The most disappointing aspect of dealing with this legislation in the domestic violence arena is that it is the only thing before us. We have had a number of initiatives exposed by both the select committee in this parliament and their report several months ago and by other reviews that have been undertaken which clearly indicate that there are initiatives that are effective in other jurisdictions and need to be addressed. One of those initiatives is Clare's law, which allows a registration list for people, with new partners particularly, to check if there are people with a prior record. It is operating in England, it has obviously been reviewed and it is able to be assessed.

Yet, even though we had the Premier's announcement late last year that he would ensure that an issues paper would be prepared and that this matter could then be discussed amongst other initiatives and recommendations—such as the videoing of material and the availability of that to be evidence in relation to these cases, and these are all the types of initiatives which are, at first blush at least, good initiatives—what has happened here? We get a bill that deals with only this infinitesimal small amount of law reform, when clearly a select committee populated by members of both parties and, I think, one of the Independents in this house put up a number of ideas, yet we are still waiting for an issues paper, let alone a draft bill or bills, to advance reform in this area.

Secondly, a number of the recommendations that have come from the select committee could be initiated with a bit of extra money. In two days' time, we are going to have a state budget, but we still do not even have an issues paper. I find that very concerning, when we know that under our domestic violence circumstances at least one woman a week is being murdered by a spouse or former partner.
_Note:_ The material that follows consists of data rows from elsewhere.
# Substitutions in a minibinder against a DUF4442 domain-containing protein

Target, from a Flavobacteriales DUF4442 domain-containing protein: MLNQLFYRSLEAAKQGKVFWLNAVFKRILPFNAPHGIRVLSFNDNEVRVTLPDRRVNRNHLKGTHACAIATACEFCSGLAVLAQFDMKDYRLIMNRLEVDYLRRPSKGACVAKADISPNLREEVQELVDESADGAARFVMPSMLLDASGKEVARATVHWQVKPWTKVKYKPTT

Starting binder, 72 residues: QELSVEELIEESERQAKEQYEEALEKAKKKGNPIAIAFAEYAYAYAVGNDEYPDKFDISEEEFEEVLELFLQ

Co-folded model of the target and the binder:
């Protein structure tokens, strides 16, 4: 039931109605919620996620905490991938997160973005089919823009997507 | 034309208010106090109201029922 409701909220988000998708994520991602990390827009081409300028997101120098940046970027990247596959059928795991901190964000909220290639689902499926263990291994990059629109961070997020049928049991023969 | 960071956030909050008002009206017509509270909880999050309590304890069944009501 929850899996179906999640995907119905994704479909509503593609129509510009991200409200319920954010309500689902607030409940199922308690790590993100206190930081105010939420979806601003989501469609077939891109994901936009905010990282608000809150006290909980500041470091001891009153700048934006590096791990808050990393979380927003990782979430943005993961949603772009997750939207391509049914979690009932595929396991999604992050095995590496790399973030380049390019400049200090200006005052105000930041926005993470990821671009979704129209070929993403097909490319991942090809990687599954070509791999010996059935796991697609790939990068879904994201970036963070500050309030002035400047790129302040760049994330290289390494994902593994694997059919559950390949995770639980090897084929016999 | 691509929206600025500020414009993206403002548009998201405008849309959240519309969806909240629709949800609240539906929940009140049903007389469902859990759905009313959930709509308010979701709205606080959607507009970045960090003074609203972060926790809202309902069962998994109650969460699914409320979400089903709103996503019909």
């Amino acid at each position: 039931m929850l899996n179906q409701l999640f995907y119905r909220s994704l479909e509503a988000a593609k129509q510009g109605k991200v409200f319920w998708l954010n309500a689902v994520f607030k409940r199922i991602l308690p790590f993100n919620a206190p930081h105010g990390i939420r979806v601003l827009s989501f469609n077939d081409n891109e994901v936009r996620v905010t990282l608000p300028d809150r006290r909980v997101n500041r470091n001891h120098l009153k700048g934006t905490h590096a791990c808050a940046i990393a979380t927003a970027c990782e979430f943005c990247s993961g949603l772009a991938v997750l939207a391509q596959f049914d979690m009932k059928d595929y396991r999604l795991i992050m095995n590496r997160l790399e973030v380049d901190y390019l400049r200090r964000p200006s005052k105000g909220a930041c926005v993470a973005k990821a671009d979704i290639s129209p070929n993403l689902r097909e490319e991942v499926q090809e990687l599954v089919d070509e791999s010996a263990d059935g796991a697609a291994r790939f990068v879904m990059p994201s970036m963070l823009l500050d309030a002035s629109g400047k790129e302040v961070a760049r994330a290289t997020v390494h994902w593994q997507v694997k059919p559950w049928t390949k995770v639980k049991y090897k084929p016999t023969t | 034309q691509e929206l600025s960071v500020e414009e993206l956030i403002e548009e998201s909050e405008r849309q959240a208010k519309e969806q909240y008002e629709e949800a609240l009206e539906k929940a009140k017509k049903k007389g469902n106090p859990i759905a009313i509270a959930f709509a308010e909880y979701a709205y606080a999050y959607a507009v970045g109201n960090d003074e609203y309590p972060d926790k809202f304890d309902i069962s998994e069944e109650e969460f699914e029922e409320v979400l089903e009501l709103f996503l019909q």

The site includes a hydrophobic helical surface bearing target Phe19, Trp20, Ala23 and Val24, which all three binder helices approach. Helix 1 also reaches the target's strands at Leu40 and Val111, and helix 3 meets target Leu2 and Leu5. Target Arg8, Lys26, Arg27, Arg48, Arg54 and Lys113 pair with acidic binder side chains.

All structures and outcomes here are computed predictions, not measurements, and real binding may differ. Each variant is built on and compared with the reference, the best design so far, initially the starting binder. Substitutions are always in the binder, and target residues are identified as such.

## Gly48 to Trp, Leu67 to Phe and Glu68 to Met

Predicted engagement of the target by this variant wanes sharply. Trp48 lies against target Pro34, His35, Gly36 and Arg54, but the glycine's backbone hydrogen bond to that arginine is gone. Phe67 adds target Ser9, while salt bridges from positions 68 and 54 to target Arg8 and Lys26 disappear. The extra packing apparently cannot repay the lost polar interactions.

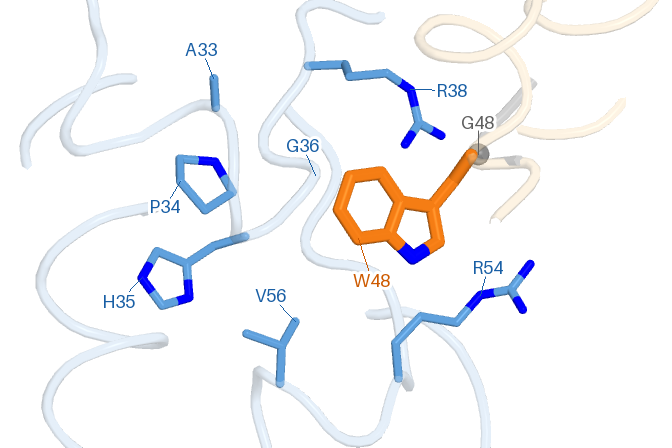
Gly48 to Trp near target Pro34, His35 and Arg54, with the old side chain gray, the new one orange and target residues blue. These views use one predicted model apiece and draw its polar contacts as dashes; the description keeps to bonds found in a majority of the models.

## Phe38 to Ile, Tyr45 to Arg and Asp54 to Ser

Some would argue on the statistics that it is close to nearly two, so it is three per fortnight on a national scale. That ought to be alarming enough to alert governments to the problem and put a bomb under them to carry out some initiatives in this area.

We have coronial report after coronial report in respect of people who have had intervention orders, supposedly as part of the umbrella of protection for them. We have had a MAPS plan, which is a coordinated approach from different agencies in government to try to make sure that we are ever alert around families that are in a high-risk category. This select committee was very effective in going through and identifying where there were good programs that could be advanced, where there were good initiatives that could be followed and developed, yet we have had no action by the government in this space other than this tiny bill.

We are grateful for this morsel, but it is a crumb in the loaf of obligation that we have and opportunity that we have to help remedy this appalling social ill and blight on particularly the women and children of this state. They will have our support, but get on with that issues paper, get it out and let's get on with the real job of protecting women and children in this state.